We have $n = 9$ trials, find the probability of each $k$ for $k = 0, 2, 4, 6, 8$
$n = 9, k = 0$
$$\binom{9}{0}\bigg(\frac{1}{2}\bigg)^0\bigg(\frac{1}{2}\bigg)^{9}$$
$n = 9, k = 2$
$$\binom{9}{2}\bigg(\frac{1}{2}\bigg)^2\bigg(\frac{1}{2}\bigg)^{7}$$
$n = 9, k = 4$ $$\binom{9}{4}\bigg(\frac{1}{2}\bigg)^4\bigg(\frac{1}{2}\bigg)^{5}$$
$n = 9, k = 6$
$$\binom{9}{6}\bigg(\frac{1}{2}\bigg)^6\bigg(\frac{1}{2}\bigg)^{3}$$
$n = 9, k = 8$
$$\binom{9}{8}\bigg(\frac{1}{2}\bigg)^8\bigg(\frac{1}{2}\bigg)^{1}$$
Add all of these up:
$$=.64$$ so there's a 64% chance of probability?
Solution 1:
The probability is $\frac{1}{2}$ because the last flip determines it.
Solution 2:
If there are an even number of heads then there must be an odd number of tails.

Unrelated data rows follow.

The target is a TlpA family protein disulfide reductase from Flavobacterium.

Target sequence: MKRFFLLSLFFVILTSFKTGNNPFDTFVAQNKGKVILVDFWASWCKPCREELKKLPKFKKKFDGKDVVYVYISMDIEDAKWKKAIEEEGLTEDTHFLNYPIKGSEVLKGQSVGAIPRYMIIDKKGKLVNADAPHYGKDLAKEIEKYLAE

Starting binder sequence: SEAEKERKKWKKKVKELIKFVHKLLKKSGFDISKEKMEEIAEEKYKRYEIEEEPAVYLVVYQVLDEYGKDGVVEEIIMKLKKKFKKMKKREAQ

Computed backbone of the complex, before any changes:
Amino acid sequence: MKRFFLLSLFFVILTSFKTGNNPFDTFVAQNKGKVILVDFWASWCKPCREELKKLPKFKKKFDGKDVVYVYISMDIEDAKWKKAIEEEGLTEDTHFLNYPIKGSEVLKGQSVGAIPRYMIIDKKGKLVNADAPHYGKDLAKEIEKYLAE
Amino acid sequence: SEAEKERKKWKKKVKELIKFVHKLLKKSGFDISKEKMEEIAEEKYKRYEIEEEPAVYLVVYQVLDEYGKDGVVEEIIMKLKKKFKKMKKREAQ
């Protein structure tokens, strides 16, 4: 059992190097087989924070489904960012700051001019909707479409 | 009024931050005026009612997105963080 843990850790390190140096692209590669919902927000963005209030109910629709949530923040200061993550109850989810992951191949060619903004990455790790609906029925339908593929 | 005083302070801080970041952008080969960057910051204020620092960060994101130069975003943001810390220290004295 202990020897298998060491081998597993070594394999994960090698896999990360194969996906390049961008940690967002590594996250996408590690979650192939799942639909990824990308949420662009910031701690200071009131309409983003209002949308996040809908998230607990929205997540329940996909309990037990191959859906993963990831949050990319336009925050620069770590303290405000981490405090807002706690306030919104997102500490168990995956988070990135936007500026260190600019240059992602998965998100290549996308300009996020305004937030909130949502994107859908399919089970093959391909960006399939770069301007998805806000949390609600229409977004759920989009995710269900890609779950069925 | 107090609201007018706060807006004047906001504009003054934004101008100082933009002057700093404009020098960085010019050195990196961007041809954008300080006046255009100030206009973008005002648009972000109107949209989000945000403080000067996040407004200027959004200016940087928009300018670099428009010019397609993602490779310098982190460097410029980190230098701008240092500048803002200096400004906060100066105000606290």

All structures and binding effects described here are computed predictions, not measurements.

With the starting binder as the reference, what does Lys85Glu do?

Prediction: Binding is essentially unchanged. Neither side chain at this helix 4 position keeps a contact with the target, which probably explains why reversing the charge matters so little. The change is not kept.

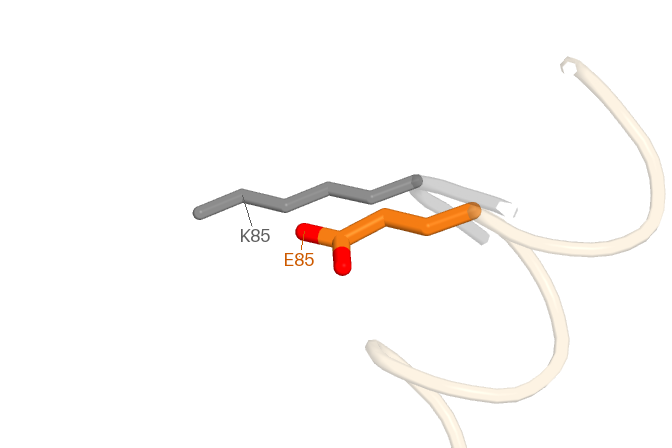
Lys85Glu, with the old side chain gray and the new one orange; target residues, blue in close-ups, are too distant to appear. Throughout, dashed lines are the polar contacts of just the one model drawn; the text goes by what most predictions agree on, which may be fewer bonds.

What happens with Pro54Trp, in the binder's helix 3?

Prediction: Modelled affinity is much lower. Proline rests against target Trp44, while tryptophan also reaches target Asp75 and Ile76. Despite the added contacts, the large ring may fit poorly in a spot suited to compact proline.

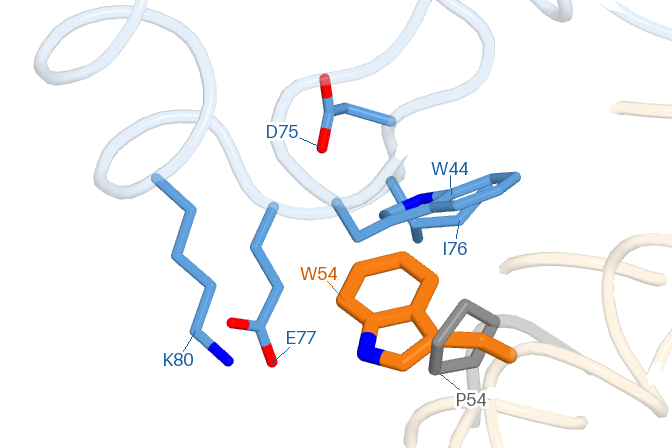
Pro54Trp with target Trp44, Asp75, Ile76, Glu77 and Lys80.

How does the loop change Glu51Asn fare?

But heads and tails are symmetrical, so the probability must be $1/2$.
Solution 3:
Your approach is good also, you probably made a mistake in calculations. The number of favorable outcomes is $$\binom{9}{0}+\binom{9}{2}+\binom{9}{4}+\binom{9}{6}+\binom{9}{8}=1+36+126+84+9=256$$ The number of all possible outcomes is $512$ thus the probability to get even number of heads is $0.5$.
Solution 4:
The easiest way to see this : Consider the number of heads we have in the first $8$ coins.
- If this number is even, we need a tail, we have probability $\frac{1}{2}$
- If this number is odd, we need a head, we have probability $\frac{1}{2}$
Hence no matter what the $8$ coins delivered, we have probability $\frac{1}{2}$ , which is the answer.
Solution 5:
There are two cases here:
- There's an even number of heads: 0, 2, 4, 6 or 8 heads
- There's an odd number of heads: 1, 3, 5, 7 or 9 heads
But notice that having an odd number of heads means having an even number of tails (e.g. 5 heads means 4 tails), so the second case is the same as:
- There's an even number of tails: 0, 2, 4, 6 or 8 tails
Since heads and tails are equally probable, we can, by symmetry, see that these two cases have the same probability. Therefore each must have probability $1/2$.